Una transformación significativa acaba de aterrizar en el fútbol internacional, y ya está dando de qué hablar entre arqueros y entrenadores. La FIFA introdujo una modificación a la Regla 12 del reglamento de juego, que se está probando oficialmente durante el Mundial de Clubes 2025, y que podría revolucionar el comportamiento de los porteros bajo los tres palos.
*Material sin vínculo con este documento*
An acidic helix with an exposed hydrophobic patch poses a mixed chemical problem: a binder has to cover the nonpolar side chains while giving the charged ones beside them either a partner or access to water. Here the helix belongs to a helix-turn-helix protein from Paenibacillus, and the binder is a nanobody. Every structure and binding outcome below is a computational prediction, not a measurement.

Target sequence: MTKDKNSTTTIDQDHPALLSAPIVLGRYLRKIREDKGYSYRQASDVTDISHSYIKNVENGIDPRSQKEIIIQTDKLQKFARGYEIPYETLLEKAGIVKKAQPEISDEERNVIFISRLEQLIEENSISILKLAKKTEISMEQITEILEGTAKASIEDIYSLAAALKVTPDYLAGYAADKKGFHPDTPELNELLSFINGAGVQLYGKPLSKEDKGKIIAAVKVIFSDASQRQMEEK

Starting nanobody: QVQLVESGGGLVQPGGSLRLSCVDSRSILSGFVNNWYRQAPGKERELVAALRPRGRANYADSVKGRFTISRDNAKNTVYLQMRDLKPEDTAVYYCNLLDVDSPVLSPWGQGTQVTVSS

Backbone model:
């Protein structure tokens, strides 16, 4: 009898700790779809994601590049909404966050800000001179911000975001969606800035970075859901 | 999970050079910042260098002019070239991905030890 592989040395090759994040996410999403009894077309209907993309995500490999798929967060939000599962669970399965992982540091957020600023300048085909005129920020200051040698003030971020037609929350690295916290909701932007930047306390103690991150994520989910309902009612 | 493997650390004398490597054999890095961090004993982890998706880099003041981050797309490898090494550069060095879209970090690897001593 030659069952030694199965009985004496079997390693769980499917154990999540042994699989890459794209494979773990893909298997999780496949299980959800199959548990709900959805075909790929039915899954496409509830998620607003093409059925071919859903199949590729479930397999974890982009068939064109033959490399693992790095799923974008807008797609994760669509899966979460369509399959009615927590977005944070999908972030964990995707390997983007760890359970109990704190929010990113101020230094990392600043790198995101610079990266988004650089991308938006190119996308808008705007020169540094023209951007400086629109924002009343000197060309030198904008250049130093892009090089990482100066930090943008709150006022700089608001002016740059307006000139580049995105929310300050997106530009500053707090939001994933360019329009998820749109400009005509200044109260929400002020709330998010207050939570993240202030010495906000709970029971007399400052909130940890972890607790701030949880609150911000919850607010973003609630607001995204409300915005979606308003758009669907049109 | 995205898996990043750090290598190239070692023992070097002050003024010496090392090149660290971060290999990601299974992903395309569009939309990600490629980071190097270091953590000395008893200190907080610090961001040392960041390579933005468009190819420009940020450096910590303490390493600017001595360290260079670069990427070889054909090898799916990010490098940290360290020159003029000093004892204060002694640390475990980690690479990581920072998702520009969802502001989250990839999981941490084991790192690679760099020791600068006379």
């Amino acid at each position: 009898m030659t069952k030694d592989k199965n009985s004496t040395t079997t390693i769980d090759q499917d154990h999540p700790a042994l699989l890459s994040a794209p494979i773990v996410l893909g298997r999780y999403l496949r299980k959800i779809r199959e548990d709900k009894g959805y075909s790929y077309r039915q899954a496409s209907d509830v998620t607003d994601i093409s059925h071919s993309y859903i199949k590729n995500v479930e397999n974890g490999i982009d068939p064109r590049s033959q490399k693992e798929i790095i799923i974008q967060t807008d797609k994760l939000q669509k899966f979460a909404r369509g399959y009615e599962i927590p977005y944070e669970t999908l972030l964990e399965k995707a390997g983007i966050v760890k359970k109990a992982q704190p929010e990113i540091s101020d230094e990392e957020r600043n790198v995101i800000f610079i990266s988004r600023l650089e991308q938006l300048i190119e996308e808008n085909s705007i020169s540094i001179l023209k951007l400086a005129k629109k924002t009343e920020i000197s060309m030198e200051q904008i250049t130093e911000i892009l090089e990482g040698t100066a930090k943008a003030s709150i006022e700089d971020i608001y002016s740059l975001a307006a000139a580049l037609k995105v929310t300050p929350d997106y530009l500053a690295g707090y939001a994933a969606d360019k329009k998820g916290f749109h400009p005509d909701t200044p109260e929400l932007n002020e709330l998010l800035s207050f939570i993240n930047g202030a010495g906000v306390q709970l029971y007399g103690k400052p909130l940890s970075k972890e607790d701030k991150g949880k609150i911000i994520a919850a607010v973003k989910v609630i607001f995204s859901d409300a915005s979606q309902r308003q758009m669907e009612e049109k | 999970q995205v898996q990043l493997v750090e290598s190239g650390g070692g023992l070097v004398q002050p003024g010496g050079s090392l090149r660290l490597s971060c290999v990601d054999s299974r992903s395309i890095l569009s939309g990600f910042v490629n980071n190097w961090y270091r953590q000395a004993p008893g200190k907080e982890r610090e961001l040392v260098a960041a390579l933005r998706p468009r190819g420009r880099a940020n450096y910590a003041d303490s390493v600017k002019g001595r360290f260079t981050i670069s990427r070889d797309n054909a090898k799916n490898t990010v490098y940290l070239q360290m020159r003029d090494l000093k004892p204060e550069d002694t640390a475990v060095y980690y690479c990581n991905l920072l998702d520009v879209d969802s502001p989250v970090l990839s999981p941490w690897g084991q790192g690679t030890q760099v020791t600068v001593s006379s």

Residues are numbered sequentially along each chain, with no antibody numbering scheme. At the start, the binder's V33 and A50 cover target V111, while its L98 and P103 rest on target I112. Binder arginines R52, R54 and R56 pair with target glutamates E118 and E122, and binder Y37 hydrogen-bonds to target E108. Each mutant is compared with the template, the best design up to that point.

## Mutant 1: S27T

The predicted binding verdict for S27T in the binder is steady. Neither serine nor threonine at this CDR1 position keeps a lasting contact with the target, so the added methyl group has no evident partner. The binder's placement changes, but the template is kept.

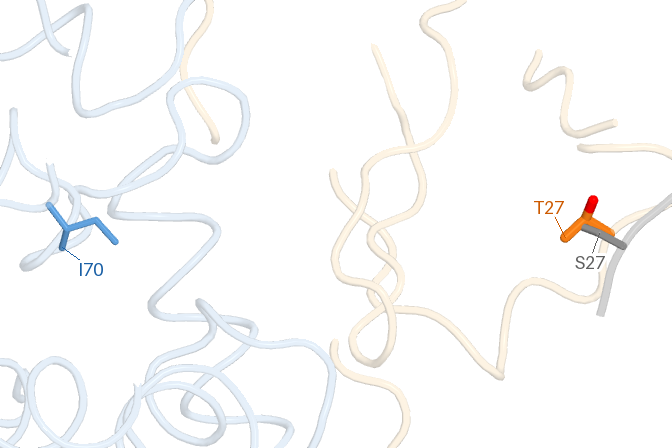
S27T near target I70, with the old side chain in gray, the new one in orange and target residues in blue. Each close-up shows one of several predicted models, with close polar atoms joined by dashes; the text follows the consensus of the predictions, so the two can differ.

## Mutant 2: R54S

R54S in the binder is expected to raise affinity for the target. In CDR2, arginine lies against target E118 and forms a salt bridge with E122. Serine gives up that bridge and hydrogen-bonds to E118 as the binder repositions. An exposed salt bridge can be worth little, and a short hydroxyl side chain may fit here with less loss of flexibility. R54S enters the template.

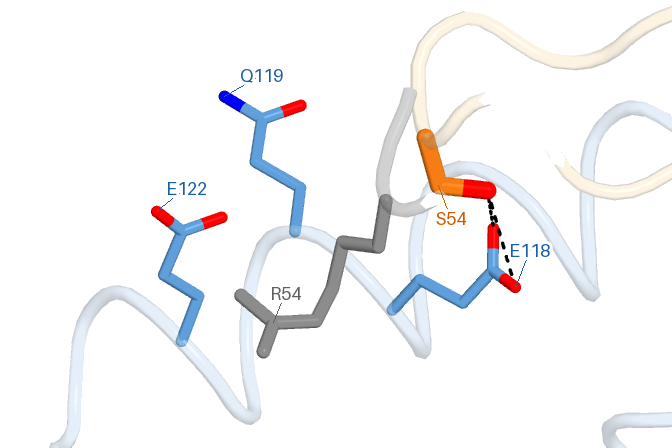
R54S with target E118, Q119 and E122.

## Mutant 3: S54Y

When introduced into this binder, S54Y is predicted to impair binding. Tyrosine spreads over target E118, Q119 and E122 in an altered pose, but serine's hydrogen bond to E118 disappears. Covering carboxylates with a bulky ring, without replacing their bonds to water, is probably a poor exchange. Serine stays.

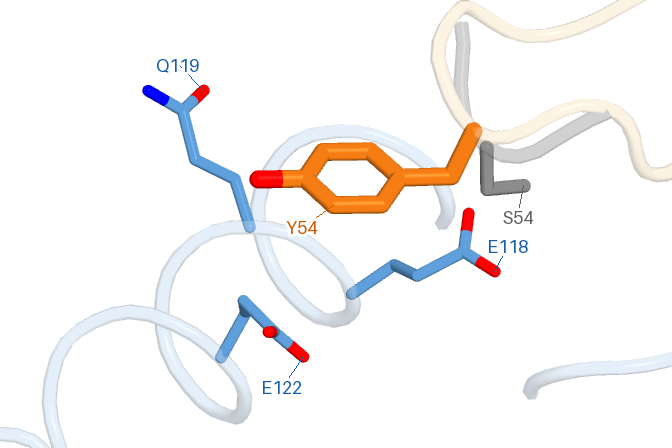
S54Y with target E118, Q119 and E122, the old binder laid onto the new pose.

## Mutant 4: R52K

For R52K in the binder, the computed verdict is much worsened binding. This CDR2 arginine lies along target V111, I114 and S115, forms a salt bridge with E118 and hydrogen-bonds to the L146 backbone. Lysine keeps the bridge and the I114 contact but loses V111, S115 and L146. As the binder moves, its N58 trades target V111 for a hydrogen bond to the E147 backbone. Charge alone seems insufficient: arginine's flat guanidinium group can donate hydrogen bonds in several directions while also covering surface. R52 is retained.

Durante años, ha sido una táctica común que los guardametas retengan el balón varios segundos luego de atraparlo, especialmente cuando su equipo tiene la ventaja en el marcador. Aunque el reglamento indicaba que no se debía exceder de seis segundos, la sanción —un tiro libre indirecto desde dentro del área— rara vez se aplicaba, y se convirtió más en una recomendación que en una norma efectiva.
Eso está cambiando.
De indirecto a tiro de esquina: una sanción mucho más peligrosa
A partir de ahora, si el portero retiene el balón más de ocho segundos, el árbitro deberá señalar un tiro de esquina a favor del rival, sustituyendo el antiguo cobro indirecto. Esta modificación pretende evitar que los arqueros usen el tiempo como un arma para romper el ritmo del partido.
El anuncio se hizo oficial antes del inicio del campeonato, durante una conferencia de prensa organizada por la FIFA. La medida fue respaldada por datos recogidos durante pruebas anteriores, que mostraron un efecto positivo en la dinámica de los encuentros. El portal deportivo AS fue uno de los medios que replicó el comunicado del ente rector.
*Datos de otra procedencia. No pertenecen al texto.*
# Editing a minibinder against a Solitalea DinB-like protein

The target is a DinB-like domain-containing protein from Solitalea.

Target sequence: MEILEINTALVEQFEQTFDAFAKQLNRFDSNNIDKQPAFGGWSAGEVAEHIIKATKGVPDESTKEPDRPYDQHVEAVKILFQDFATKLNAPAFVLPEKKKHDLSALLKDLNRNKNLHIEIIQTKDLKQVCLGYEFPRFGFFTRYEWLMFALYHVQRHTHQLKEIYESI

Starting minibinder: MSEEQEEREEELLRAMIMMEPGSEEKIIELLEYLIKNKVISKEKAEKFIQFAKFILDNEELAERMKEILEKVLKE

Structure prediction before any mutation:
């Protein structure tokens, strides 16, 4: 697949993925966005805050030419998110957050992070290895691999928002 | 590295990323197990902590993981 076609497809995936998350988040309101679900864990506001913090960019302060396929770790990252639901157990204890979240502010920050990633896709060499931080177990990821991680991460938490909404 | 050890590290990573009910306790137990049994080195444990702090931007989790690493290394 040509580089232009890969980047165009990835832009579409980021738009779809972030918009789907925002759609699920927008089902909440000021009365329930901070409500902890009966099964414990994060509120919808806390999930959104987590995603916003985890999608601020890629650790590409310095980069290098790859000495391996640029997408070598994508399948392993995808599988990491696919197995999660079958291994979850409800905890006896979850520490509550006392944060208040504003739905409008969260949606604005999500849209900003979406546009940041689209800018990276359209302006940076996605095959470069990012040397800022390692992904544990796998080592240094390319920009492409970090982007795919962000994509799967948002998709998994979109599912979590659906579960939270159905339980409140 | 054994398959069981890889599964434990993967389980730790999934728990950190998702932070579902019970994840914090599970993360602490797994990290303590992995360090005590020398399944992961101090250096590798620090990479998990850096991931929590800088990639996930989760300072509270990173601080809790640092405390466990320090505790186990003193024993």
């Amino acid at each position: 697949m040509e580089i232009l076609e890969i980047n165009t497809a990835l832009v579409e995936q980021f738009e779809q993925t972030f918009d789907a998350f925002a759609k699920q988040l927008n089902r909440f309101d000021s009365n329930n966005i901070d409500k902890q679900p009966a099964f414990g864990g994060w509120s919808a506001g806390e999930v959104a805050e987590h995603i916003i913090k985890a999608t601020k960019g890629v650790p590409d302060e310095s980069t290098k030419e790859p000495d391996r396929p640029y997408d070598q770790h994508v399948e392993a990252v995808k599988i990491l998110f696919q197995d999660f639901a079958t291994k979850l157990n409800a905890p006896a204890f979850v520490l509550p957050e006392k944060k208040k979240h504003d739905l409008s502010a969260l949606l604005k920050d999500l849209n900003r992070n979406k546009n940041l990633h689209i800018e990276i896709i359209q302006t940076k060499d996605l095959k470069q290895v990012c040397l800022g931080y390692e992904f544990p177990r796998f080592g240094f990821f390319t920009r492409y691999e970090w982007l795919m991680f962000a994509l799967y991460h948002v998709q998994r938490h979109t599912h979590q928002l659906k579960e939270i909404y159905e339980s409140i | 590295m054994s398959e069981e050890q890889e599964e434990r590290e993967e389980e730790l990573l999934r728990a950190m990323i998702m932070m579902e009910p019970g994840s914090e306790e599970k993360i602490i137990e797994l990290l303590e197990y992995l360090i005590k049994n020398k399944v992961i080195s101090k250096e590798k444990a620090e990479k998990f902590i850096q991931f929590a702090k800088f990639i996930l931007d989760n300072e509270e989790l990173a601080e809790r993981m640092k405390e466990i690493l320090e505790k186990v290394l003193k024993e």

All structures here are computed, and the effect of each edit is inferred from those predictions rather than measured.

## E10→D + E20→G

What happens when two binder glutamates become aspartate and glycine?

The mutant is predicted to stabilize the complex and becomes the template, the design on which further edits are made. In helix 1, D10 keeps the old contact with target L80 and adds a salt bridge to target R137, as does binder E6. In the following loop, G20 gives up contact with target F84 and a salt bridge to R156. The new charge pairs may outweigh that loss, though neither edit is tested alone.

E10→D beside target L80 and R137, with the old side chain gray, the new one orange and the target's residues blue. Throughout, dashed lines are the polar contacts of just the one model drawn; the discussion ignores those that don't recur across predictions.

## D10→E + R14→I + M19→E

Según el documento, los árbitros contarán con una herramienta visual para cronometrar el tiempo: una cuenta regresiva de cinco segundos que inicia después del tercer segundo de retención, dando un margen razonable pero preciso para actuar.
Más presión para los porteros… y más oportunidades para el rival
Esta nueva disposición genera un cambio estratégico importante. Mientras antes la sanción era poco efectiva —difícil de cobrar y fácil de evitar—, ahora un tiro de esquina representa una jugada ofensiva de alto riesgo. En partidos cerrados, puede ser la diferencia entre un empate y una derrota.
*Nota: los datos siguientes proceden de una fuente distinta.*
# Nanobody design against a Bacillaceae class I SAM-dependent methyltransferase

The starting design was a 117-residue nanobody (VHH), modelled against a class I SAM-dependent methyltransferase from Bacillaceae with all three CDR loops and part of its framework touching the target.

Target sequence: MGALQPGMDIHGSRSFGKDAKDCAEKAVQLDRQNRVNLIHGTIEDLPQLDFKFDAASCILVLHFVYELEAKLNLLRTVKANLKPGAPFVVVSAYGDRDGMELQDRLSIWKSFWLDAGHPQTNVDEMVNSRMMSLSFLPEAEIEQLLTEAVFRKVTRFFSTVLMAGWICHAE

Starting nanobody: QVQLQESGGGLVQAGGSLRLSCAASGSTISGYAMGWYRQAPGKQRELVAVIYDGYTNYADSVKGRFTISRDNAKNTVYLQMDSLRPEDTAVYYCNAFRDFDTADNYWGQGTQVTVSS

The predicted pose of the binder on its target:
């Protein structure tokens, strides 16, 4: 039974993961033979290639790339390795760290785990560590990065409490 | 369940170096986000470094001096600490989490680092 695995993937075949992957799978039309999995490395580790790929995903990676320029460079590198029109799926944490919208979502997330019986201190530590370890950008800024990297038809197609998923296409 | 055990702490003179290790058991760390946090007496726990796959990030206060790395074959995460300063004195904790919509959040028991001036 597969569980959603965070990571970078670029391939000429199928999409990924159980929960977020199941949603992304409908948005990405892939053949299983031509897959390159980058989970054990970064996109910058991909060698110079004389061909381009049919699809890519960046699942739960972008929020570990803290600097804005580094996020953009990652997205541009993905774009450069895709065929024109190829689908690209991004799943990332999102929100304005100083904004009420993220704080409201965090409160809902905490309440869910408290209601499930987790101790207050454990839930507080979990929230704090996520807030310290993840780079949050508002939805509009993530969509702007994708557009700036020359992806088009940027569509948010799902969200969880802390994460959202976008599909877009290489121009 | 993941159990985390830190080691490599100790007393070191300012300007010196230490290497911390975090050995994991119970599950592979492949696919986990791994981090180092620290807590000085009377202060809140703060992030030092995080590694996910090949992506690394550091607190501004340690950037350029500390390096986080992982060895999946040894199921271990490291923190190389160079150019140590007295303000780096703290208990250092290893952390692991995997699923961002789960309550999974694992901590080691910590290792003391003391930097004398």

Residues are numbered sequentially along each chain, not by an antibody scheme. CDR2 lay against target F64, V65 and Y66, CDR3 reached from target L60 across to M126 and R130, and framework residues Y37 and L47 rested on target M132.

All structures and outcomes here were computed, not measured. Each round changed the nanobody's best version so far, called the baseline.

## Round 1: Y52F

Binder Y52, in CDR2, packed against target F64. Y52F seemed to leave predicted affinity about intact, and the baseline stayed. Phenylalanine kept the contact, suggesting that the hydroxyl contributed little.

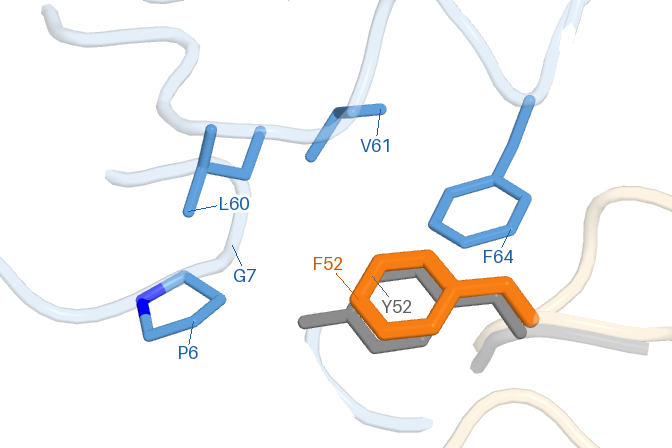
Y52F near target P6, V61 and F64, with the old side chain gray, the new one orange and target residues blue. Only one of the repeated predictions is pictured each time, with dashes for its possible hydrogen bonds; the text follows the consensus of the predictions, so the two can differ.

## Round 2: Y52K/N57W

No es casualidad que la FIFA haya decidido probar esta modificación en un torneo tan expuesto como el Mundial de Clubes, que este año arrancó con un empate 0-0 entre el Inter Miami y el Al Ahly de Egipto. Se busca medir el impacto real en un entorno competitivo de alto nivel, con equipos como Bayern Múnich, que ya ha sentido esta presión extra sobre sus porteros, como Manuel Neuer.
¿Qué significa esto para el futuro del fútbol?
Si esta regla demuestra ser efectiva en el torneo, es muy probable que se extienda a otras competiciones oficiales, incluidas ligas nacionales, eliminatorias mundialistas y hasta el propio Mundial de la FIFA. Esto obligaría a los porteros y sus entrenadores a adaptar rápidamente sus estrategias de manejo del tiempo.
Además, esta medida responde a una exigencia creciente de los aficionados y analistas por un fútbol más ágil, justo y sin tantas “pausas tácticas” disfrazadas. La pelota deberá rodar más, y los equipos tendrán que pensar dos veces antes de dormirse con el marcador a favor.